Once the line with "Light Y93A is" is found in the entries below, print it and each following line exactly, stopping after the line with "Student: Heavy E105, in"; print nothing else.

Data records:
- - -

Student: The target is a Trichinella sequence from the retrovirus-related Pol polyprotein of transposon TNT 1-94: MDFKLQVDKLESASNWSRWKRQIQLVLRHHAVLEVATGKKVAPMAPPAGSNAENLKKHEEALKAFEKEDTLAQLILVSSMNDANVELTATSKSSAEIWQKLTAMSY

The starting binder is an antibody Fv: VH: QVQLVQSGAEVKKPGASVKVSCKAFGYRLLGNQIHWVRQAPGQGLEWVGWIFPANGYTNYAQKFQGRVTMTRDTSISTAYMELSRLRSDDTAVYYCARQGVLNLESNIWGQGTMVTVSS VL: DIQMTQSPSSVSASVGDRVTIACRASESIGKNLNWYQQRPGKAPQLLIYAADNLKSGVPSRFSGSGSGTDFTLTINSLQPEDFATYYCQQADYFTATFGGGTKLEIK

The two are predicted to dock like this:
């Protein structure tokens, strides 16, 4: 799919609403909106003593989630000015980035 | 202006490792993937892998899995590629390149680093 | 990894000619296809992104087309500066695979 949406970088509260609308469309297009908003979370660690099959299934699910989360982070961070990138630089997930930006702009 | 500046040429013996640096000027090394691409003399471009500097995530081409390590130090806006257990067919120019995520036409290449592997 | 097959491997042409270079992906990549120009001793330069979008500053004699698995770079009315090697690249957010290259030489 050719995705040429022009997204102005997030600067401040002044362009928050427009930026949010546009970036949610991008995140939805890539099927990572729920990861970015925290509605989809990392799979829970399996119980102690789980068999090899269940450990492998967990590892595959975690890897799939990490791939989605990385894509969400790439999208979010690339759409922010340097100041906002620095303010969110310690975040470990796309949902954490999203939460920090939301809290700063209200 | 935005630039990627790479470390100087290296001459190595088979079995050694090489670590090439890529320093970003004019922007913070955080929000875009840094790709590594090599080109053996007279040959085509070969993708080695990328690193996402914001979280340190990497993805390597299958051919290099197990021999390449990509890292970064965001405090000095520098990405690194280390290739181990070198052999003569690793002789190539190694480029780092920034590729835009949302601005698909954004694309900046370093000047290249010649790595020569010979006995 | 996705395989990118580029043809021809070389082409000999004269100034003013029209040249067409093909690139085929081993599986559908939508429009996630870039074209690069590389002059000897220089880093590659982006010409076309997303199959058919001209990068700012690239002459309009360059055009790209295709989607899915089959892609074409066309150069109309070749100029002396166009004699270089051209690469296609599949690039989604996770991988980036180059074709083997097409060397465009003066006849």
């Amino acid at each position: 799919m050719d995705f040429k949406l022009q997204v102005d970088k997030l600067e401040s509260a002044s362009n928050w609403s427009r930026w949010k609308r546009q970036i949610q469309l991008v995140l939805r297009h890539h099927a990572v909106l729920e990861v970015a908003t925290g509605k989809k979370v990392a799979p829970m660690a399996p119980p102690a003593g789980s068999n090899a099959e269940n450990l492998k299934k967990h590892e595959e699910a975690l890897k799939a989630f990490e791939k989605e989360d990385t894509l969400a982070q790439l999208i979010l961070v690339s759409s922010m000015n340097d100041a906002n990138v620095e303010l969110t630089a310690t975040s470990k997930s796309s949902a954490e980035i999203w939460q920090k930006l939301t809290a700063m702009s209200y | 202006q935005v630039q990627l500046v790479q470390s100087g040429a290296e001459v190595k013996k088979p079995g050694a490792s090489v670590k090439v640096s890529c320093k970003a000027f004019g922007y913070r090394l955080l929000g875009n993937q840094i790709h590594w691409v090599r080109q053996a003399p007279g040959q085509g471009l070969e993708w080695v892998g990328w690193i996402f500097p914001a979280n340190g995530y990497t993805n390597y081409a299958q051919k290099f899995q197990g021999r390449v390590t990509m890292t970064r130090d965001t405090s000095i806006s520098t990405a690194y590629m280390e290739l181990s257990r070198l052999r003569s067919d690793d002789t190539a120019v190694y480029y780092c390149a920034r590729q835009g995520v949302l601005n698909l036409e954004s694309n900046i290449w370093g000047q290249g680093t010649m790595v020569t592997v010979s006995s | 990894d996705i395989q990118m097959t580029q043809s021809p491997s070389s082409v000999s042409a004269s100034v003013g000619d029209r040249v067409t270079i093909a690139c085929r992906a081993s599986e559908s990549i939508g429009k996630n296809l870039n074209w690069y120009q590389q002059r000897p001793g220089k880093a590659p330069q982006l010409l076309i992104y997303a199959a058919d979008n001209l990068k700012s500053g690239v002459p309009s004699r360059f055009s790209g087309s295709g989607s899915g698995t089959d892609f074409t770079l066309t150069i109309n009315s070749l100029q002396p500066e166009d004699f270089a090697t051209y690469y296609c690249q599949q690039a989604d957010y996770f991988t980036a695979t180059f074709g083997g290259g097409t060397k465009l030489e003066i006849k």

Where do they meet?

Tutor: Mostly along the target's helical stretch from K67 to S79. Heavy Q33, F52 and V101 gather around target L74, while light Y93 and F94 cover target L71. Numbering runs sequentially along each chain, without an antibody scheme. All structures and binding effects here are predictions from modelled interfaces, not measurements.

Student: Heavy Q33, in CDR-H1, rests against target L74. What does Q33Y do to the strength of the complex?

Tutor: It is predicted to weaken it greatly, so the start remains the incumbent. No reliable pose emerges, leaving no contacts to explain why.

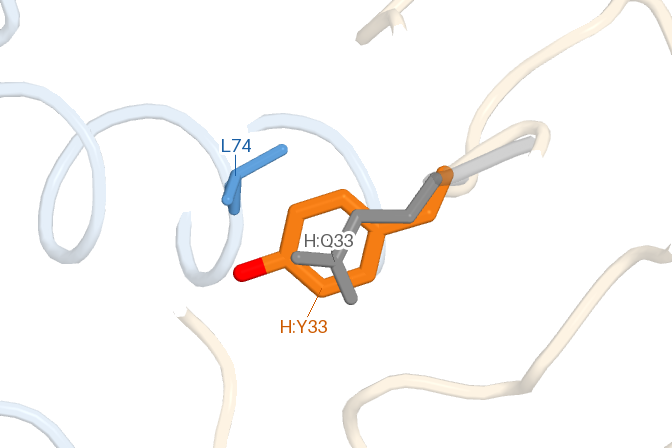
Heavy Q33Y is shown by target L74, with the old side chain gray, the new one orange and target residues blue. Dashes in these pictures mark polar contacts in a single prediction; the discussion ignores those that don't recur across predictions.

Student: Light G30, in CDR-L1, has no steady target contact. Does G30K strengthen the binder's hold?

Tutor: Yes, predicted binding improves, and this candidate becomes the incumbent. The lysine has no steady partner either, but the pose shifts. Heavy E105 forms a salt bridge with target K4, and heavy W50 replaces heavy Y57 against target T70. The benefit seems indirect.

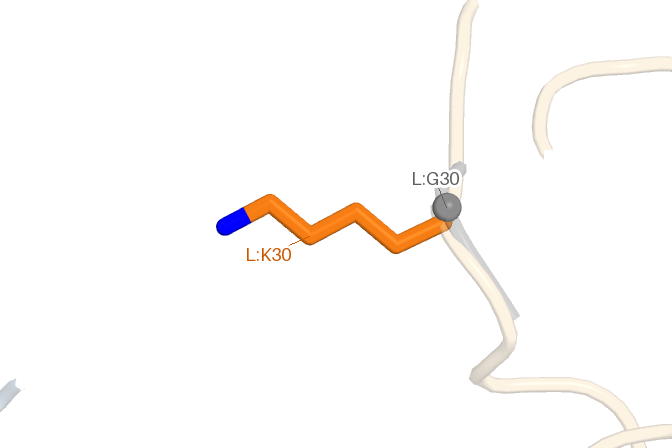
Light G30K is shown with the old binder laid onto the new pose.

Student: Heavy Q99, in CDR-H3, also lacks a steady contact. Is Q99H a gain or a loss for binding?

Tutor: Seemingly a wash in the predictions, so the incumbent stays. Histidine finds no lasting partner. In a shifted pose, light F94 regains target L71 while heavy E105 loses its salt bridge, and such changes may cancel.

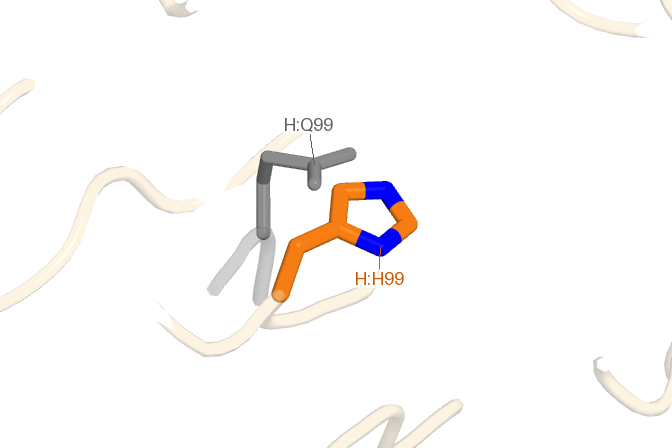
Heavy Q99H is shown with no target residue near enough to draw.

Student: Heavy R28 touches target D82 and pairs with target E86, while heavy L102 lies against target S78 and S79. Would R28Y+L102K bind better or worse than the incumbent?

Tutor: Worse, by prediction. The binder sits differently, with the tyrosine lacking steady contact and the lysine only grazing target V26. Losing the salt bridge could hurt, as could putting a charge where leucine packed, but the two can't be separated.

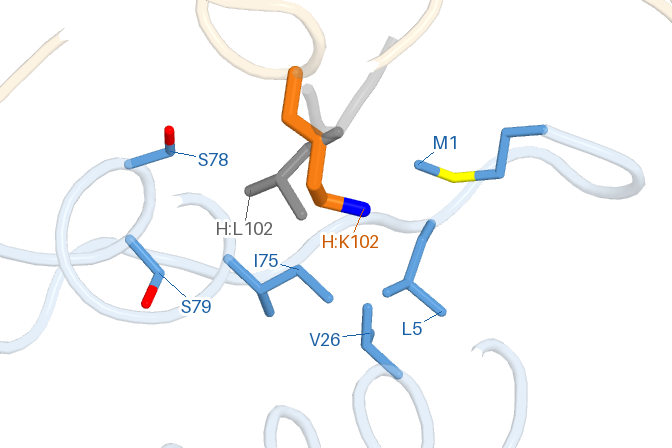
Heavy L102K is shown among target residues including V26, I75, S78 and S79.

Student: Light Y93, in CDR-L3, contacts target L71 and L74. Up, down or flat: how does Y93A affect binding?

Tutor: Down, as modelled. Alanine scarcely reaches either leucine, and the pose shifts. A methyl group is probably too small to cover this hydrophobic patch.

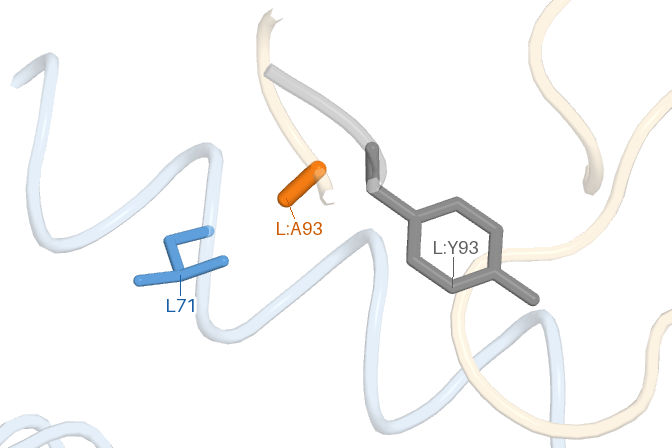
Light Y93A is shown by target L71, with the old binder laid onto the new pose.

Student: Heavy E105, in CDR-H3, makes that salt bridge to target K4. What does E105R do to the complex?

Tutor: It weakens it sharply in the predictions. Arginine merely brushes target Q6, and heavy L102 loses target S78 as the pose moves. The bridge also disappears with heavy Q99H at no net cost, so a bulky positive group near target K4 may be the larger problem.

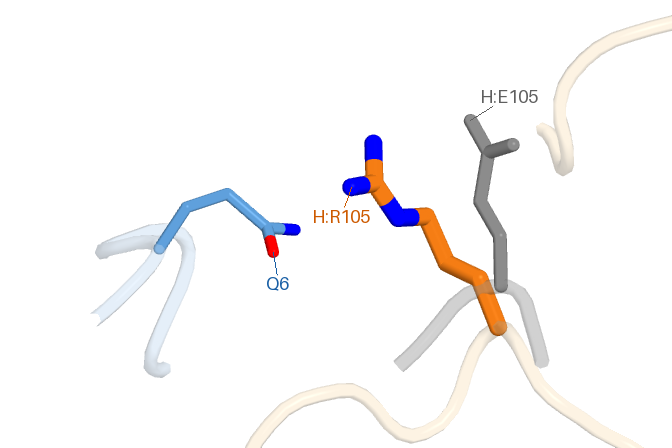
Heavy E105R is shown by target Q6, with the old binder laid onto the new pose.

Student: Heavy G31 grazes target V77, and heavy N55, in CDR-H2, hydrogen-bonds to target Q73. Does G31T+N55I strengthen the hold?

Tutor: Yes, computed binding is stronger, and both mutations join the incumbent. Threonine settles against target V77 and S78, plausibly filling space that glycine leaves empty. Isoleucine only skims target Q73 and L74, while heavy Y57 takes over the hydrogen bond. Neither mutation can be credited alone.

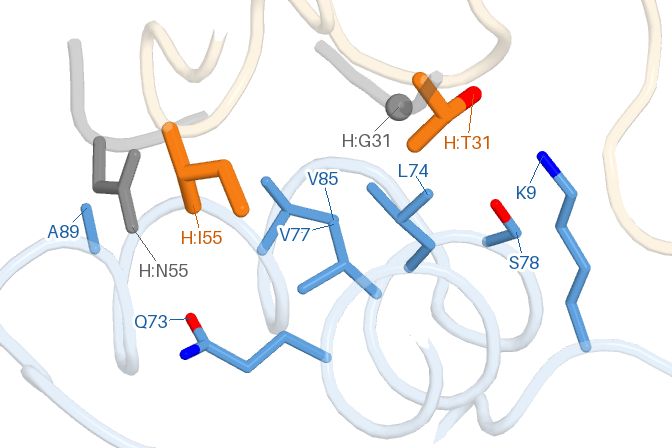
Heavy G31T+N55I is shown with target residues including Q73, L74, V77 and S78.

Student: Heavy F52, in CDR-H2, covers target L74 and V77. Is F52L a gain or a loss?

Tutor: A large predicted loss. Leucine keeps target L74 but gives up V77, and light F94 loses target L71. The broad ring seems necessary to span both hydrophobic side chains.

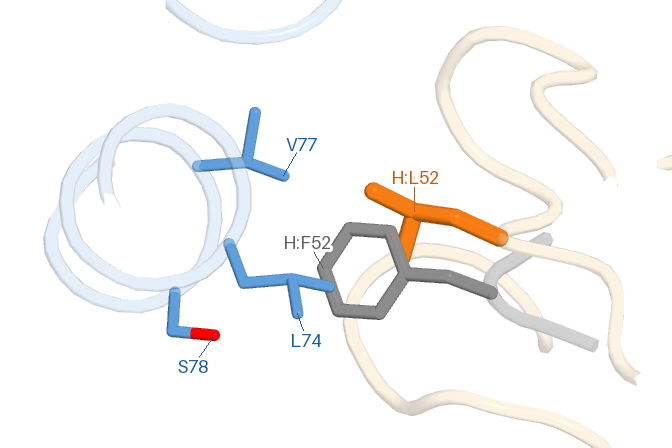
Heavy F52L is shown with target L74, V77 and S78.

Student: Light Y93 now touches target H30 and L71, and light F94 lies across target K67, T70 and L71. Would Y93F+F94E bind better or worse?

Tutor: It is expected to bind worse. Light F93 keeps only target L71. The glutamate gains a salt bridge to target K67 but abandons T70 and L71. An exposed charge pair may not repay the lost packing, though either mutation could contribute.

- - -

#### Response to this exercise
Light Y93A is shown by target L71, with the old binder laid onto the new pose.

Student: Heavy E105, in CDR-H3, makes that salt bridge to target K4. What does E105R do to the complex?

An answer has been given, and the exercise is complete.